Background: The red cell distribution width–platelet ratio (RPR), a novel inflammatory marker is currently used to predict inflammation in chronic diseases. It may be associated with adverse outcomes among artery disease but its prognostic value in ST-segment elevation myocardial infarction (STEMI) treated with primary percutaneous coronary intervention (PCI) has not been fully investigated. There is no data regarding the association between RPR and in-hospital major adverse cardiovascular events (MACEs). This study evaluated the relations between pre-procedural RPR and the in-hospital and long-term outcomes in STEMI patients undergoing primary PCI.

Methods: This study included 580 STEMI patients (77% men, mean age: 59 ± 12 years). The patients were divided into two groups according to thrombolysis in myocardial infarction (TIMI) flow grades after primary PCI. No-reflow was defined as a post-PCI TIMI flow grade of 0, 1 or 2 (group 1). Angiographic success was defined as TIMI flow grade 3 (group 2).

Results: Whole blood cell count, neutrophil and lymphocyte percentages, red cell distribution width, platecrit, neutrophil–lymphocyte ratio (NLR) and RPR values were higher among patients with no-reflow.

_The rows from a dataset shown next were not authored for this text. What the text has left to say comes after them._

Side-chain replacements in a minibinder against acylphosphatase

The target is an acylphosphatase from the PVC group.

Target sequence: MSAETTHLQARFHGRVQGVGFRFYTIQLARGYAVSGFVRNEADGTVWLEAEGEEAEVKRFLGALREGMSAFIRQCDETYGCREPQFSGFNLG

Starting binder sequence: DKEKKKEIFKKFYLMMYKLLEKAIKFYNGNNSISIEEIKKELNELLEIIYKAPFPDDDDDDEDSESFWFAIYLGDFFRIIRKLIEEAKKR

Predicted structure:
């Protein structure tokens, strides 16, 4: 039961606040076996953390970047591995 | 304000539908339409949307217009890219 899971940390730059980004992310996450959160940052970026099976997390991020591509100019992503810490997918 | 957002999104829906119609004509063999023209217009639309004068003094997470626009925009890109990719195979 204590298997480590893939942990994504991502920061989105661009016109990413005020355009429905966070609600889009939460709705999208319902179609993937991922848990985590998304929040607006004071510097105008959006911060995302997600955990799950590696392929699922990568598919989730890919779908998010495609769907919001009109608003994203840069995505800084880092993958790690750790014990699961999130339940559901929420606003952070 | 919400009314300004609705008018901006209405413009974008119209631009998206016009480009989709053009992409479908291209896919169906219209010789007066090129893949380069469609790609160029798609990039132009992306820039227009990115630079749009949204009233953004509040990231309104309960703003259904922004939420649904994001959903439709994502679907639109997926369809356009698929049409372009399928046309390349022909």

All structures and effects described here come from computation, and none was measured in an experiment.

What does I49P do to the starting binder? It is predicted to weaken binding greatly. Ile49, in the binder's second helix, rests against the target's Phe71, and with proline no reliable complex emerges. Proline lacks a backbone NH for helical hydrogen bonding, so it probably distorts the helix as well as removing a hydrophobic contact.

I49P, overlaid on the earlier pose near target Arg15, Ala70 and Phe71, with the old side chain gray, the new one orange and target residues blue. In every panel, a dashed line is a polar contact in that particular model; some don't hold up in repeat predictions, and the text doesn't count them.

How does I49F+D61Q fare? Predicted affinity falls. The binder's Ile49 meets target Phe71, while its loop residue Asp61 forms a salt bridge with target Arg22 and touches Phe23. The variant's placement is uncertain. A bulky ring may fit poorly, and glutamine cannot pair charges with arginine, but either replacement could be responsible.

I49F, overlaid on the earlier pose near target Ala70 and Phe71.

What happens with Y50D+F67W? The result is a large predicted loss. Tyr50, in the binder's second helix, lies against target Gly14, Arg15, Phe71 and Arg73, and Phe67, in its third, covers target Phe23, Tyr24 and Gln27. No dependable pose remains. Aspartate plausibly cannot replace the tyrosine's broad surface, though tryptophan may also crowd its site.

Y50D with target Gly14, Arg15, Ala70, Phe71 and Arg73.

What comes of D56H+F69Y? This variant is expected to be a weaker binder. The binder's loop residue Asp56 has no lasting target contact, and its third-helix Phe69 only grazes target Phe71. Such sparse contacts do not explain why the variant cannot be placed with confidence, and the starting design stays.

On multivariate analysis, pain to balloon time, multivessel disease, TIMI thrombus grade, tirofiban, aspirin, previous coronary artery disease, NLR, platecrit and RPR remained independent predictors of no-reflow after primary PCI. Patients in no-reflow group tended to be higher percent in-hospital MACE, including nonfatal myocardial infarction and cardiovascular mortality compared to the reflow patients.

Conclusions: Admission NLR, platecrit and RPR are independent correlates of no-reflow and in-hospital MACEs among patients with STEMI undergoing primary PCI.